B.2 Functions Available to Schedulers

The HSI makes a number of functions available to loadable schedulers; their prototypes are shown in Figure B.4 .

B.2.1 HLSSetTimer

Schedulers may use this function to arrange for a timer callback to arrive in the future. Following Windows convention, negative times are relative and positive times are absolute (setting Time to 0 results in an immediate callback). Currently each scheduler gets only one timer; successive calls to HLSSetTimer result in the timer being reset. The resolution of this timer is tunable and depends on clock interrupt frequency. Currently, it can be assumed to be accurate to approximately 1 ms.

B.2.2 HLSGetCurrentTime

This function returns the current time in 100 ns units. The time is based on the value returned by the rdtsc instruction; this means that reading the time is cheap and precise, but it may not be accurately calibrated with respect to the times used by Windows 2000.

B.2.3 hls_malloc

Allocate a block of memory--the interface is the same as the C library function malloc.

B.2.4 hls_free

Release a block of memory--the interface is the same as the C library function free.

B.2.5 HLS_ASSERT

If expr is false, print the line number, file, and expression of the failing assert to the console. Also attempt to trap to the kernel debugger or, if the debugger is unavailable, halt the system.

B.2.6 HLSDbgPrint

This macro prints a debugging message to the console if HLS_DBG_PRINT_LEVEL is greater than or equal to the level parameter. The arguments (format, ...) are evaluated similarly to the arguments to the C library function printf.

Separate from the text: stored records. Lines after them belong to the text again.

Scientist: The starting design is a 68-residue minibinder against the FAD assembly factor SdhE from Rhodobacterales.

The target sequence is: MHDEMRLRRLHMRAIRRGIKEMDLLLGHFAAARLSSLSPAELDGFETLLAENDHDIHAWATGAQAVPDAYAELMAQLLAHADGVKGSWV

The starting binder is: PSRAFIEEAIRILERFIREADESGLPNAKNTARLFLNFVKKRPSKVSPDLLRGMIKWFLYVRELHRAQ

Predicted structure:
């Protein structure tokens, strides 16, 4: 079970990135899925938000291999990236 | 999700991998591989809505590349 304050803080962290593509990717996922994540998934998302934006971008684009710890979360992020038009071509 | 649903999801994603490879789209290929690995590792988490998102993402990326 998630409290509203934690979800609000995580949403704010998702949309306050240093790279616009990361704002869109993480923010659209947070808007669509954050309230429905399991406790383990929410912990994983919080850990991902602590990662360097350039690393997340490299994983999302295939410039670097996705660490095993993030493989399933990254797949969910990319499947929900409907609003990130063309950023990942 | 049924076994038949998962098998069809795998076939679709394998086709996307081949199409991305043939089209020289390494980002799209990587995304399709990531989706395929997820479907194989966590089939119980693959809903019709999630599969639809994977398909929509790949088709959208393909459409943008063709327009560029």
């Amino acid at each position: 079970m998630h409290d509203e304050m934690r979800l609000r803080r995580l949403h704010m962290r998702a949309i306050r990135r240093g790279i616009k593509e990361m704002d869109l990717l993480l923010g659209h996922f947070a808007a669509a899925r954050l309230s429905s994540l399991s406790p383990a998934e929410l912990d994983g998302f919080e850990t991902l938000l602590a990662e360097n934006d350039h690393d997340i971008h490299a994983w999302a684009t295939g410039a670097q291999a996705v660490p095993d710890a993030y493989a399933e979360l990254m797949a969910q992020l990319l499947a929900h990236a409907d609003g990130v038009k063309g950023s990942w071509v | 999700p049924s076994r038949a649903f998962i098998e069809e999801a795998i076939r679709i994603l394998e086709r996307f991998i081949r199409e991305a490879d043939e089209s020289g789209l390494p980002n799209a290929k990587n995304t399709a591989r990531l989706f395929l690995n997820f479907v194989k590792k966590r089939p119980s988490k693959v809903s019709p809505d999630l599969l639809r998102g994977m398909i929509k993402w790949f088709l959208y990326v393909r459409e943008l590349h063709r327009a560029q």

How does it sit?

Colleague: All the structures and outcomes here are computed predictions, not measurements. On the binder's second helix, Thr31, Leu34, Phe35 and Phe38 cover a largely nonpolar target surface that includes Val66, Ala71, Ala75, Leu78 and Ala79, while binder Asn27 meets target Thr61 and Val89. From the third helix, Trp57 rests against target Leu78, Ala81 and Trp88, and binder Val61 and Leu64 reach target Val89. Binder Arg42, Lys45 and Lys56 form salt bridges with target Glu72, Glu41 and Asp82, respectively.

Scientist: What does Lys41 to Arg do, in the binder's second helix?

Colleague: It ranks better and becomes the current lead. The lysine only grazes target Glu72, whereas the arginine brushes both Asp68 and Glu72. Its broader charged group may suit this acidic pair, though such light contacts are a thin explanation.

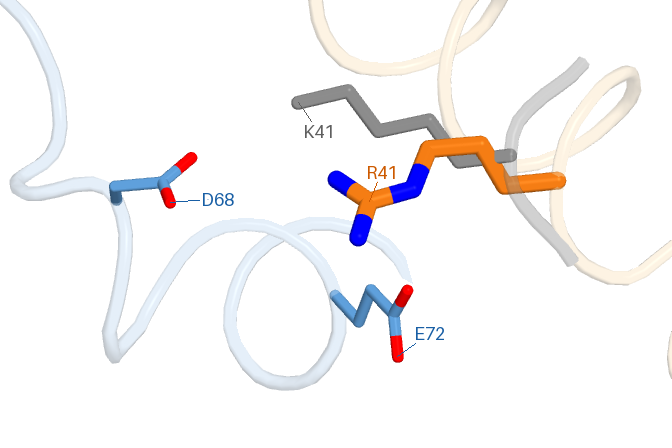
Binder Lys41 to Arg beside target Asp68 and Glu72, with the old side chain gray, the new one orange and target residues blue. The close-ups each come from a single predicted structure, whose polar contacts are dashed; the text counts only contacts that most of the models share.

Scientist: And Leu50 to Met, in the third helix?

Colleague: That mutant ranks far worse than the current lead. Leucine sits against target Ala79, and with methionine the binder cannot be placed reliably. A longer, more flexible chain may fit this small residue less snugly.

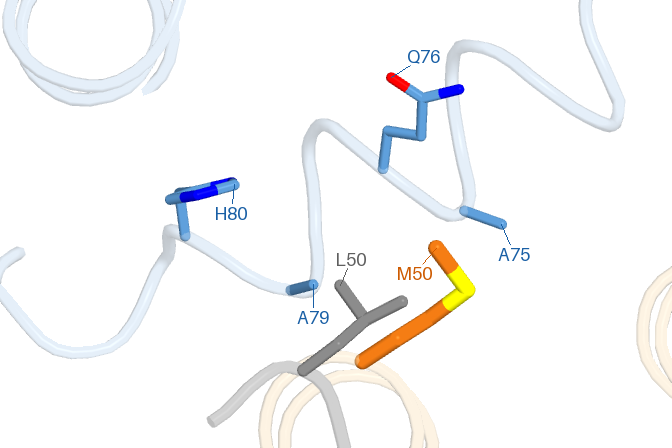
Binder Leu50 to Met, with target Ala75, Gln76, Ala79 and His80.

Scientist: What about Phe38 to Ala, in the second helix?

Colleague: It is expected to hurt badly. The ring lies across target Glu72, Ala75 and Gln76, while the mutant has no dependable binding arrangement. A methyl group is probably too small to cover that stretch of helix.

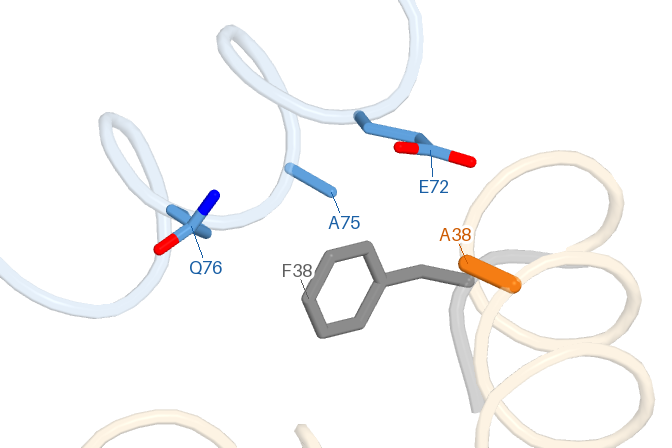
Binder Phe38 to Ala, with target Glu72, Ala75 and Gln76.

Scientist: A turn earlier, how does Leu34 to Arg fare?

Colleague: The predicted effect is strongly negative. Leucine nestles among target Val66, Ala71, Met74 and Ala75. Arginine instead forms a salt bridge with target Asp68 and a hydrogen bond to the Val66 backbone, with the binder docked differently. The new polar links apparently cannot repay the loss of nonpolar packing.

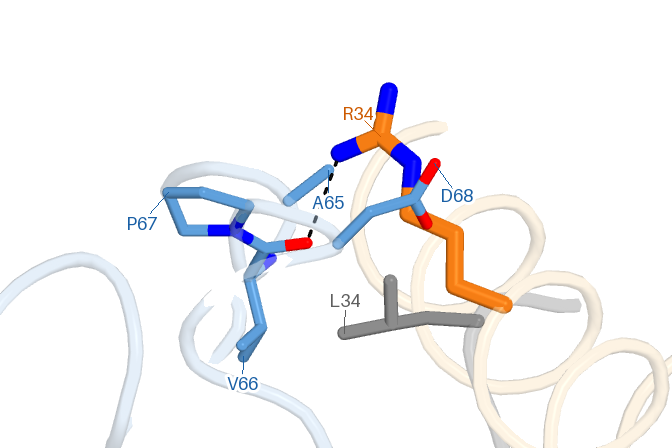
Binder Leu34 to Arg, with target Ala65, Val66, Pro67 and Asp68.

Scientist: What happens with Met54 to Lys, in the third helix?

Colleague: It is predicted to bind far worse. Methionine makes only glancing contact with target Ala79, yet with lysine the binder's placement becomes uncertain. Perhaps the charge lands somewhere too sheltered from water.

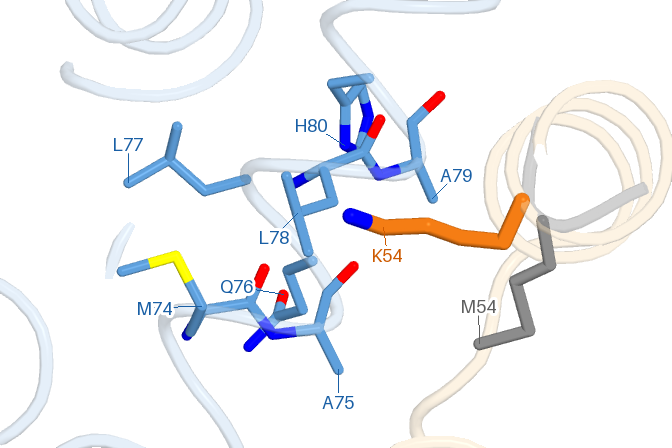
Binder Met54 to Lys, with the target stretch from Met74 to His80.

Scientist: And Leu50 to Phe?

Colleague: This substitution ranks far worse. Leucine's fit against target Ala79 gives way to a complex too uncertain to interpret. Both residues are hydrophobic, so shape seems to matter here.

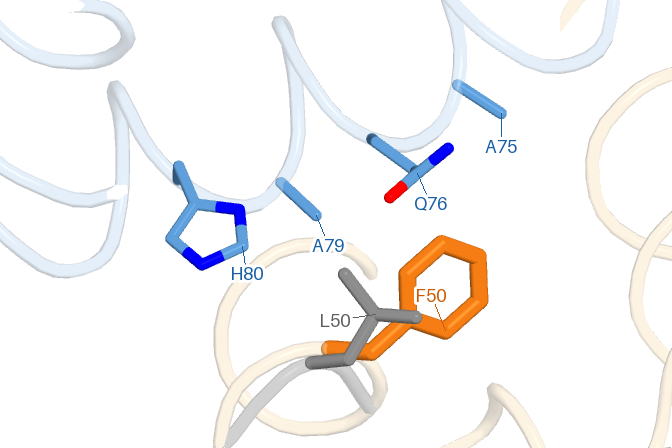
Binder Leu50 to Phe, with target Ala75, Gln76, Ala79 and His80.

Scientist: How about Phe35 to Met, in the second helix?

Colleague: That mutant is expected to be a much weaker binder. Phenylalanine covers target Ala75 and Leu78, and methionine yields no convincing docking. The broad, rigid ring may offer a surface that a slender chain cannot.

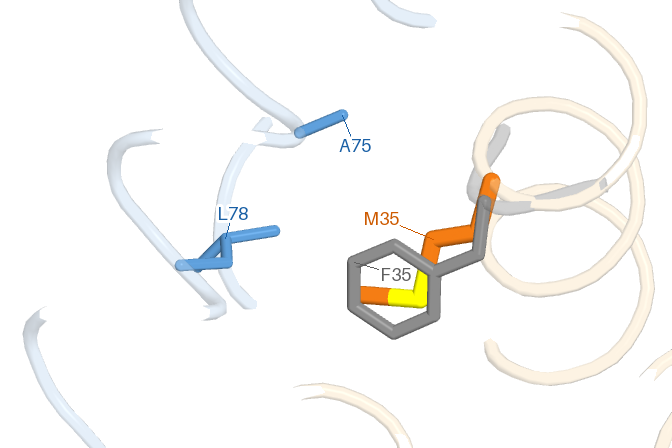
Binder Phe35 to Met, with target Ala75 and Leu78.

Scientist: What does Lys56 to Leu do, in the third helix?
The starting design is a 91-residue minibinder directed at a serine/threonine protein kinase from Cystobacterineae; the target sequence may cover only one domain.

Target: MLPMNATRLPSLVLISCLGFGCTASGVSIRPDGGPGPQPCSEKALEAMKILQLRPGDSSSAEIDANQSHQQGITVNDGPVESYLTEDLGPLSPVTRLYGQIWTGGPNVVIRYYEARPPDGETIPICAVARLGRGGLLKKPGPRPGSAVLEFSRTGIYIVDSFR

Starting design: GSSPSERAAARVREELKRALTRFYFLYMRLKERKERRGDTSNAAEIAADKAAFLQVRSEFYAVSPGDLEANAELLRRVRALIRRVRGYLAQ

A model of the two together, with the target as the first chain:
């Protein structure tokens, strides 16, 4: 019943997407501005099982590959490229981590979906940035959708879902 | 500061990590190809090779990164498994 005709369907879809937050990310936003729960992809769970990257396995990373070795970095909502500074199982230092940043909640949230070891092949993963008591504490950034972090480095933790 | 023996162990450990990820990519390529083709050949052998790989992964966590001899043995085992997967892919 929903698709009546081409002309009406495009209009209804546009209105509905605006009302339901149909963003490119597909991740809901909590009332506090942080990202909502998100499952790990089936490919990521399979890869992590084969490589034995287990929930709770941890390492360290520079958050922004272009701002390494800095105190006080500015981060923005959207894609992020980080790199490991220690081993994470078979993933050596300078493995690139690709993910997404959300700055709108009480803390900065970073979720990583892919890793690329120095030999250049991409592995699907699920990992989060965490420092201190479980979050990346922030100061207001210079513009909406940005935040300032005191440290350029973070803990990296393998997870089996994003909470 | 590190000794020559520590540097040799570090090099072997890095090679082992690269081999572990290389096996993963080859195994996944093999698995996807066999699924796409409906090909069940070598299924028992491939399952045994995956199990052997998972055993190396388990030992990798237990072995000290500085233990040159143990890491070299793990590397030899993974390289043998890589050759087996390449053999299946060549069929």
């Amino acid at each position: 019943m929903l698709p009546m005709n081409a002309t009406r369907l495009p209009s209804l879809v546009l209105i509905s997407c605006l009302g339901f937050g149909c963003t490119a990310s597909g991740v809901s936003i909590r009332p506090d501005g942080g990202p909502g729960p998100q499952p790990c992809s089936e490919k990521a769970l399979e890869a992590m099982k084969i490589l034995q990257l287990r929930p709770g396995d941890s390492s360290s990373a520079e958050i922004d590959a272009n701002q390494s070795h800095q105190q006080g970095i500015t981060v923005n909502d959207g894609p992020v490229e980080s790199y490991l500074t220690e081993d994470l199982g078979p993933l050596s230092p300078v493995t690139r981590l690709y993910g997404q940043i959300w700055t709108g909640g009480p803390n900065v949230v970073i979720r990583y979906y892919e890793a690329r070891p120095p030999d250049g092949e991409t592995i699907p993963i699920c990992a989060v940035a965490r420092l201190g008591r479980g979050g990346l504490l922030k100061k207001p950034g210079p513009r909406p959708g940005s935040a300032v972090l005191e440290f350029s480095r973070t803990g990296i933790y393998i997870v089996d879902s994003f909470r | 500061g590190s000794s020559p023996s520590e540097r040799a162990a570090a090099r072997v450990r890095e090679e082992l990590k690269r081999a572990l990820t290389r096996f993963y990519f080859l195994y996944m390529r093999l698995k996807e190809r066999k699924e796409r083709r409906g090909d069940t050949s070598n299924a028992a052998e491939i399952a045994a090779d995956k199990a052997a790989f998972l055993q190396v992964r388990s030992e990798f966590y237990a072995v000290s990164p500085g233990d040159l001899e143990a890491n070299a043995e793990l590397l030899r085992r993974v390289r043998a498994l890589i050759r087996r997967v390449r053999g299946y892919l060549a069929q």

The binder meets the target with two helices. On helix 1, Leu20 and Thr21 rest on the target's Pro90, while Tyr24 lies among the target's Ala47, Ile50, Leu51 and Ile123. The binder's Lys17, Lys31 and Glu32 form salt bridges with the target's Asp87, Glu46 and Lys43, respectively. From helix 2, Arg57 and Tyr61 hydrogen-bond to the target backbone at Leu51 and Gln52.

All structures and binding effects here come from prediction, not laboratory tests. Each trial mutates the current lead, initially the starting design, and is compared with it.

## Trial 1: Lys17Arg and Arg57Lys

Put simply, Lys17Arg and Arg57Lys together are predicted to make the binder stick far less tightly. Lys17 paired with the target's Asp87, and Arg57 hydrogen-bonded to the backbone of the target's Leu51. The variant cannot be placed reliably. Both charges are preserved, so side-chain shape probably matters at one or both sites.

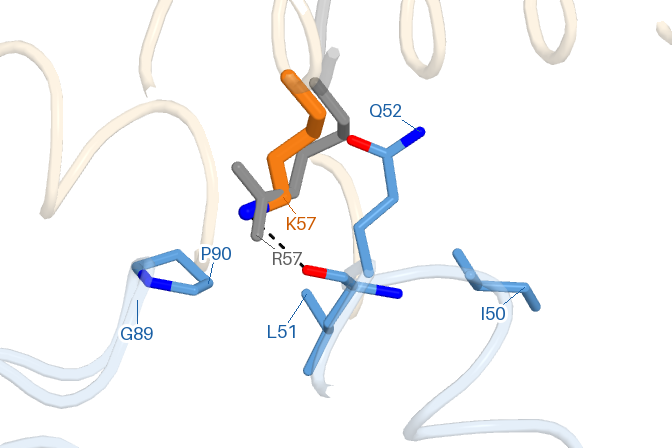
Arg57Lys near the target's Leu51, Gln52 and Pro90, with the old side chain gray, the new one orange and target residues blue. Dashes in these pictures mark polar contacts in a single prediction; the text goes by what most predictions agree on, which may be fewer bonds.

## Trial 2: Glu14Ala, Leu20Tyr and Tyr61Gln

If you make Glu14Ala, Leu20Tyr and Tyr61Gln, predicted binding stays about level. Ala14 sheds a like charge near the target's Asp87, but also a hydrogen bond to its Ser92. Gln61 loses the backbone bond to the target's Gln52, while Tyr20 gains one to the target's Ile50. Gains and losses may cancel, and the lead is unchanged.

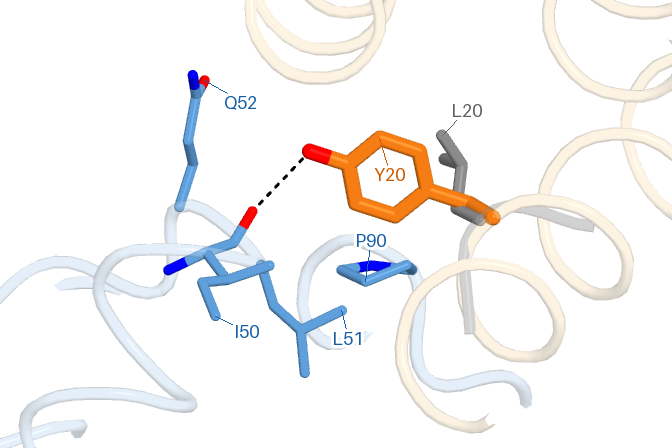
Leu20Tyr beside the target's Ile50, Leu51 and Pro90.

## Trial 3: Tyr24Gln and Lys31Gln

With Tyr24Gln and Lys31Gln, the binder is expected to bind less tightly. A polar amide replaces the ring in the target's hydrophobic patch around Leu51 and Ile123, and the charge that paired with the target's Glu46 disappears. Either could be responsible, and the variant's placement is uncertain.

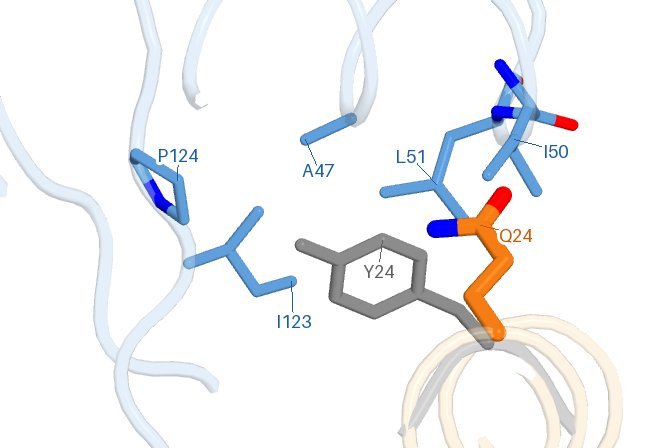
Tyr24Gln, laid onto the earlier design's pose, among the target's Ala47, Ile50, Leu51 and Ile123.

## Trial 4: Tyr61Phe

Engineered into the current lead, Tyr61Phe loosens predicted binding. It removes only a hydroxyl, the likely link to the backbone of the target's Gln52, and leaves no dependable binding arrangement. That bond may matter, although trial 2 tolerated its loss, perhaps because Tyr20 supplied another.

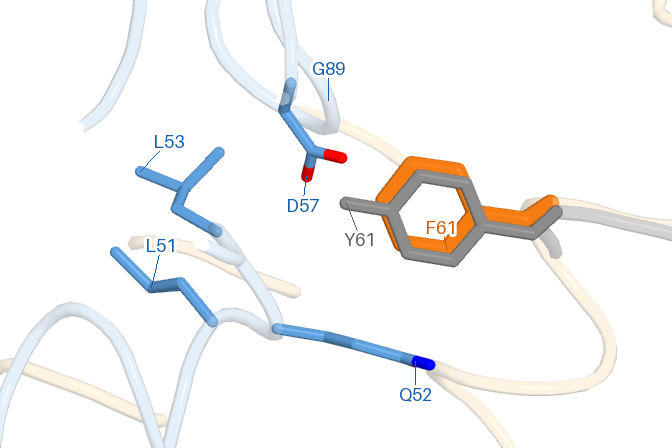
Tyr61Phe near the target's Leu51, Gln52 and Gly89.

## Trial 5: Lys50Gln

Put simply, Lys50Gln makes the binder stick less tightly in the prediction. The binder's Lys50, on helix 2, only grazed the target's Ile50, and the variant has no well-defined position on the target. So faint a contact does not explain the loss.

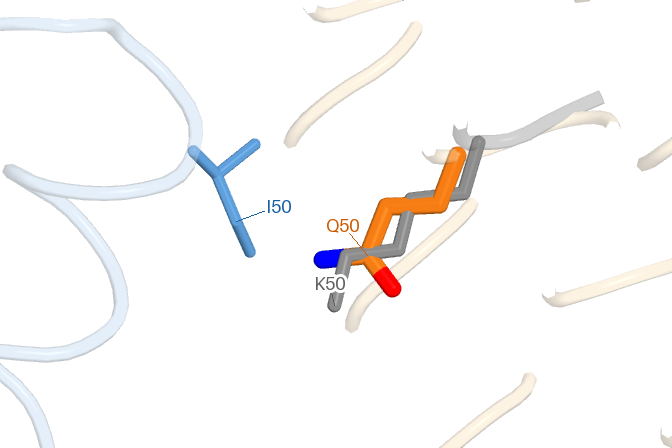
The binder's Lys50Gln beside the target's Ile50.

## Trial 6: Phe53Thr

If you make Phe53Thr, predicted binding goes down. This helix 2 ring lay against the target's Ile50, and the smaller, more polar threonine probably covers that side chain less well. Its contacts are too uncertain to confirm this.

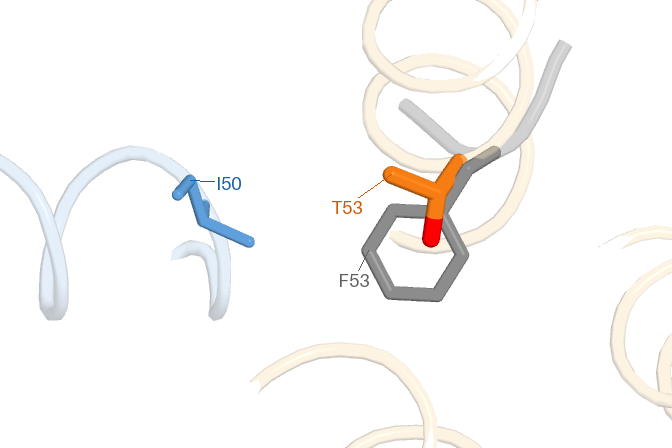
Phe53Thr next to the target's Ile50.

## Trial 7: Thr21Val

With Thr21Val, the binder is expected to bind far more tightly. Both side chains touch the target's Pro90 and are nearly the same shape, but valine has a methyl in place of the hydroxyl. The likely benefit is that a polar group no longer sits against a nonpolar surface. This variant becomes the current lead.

B.3 Constants, Variables, and Types

B.3.1 WNT_TIME

This type is used by HLS to represent time values. It is an alias for the signed 64-bit integer.

B.3.2 HLS_STATUS

This enumerated type is used as a return value by many HLS functions. HLS_SUCCESS is the success value. Failure values include HLS_NOROOM and HLS_INVALID_PARAMETER.

B.3.3 HLS_MAX_PROCS

This integer constant indicates the most processors that a Windows 2000 system could contain. It will probably always be equal to 32.

B.3.4 HLS_MAX_NAMELEN

The maximum length, in bytes, of the name of a scheduler, scheduler type, or scheduler instance.

B.3.5 HLSNumProcs

This integer variable indicates the number of processors currently available in the system. It starts at 1 during boot and increases as more processors are brought online. Schedulers that load after boot time may treat it as a constant. Processors are always numbered 0..HLSNumProcs-1.

B.3.6 HLSCurrentProc

This integer variable is equal to the number of the processor on which scheduler code is currently executing.

B.3.7 NO_PROC

This is an integer constant that a scheduler can sometimes use when a processor number is required, indicating that no particular processor is preferred.

B.3.8 HLS_DBG_PRINT_LEVEL

This integer variable is used to control the amount of debugging information that appears on the console. A value of 0 causes HLS to be completely silent, while 9 is very verbose.

B.4 Functions for Loading and Unloading a Scheduler

The following two functions, unlike all other functions in this appendix, do not pertain to a particular scheduler instance. Rather, they are called by a scheduler device driver as it is being loaded into or unloaded from the Windows 2000 kernel. Schedulers that are built into the kernel should ignore these functions.

B.4.1 HLS_STATUS HLSRegisterScheduler (struct HLS_CALLBACKS *)

Every Windows 2000 device driver provides a DriverEntry callback that is called by the operating system after the driver has been loaded into the kernel address space. When a scheduler is loaded, its DriverEntry function should at some point call HLSRegisterScheduler to inform the HSI of its presence, passing the address of the scheduler’s callback table (described in Section B.1.3) as a parameter.

B.4.2 HLS_STATUS HLSUnregisterScheduler (struct HLS_CALLBACKS *)

Prior to unloading a device driver, Windows 2000 calls the driver’s DriverUnload function. When the driver being unloaded is an HLS scheduler, it should call HLSUnregisterScheduler to notify the HSI of its absence.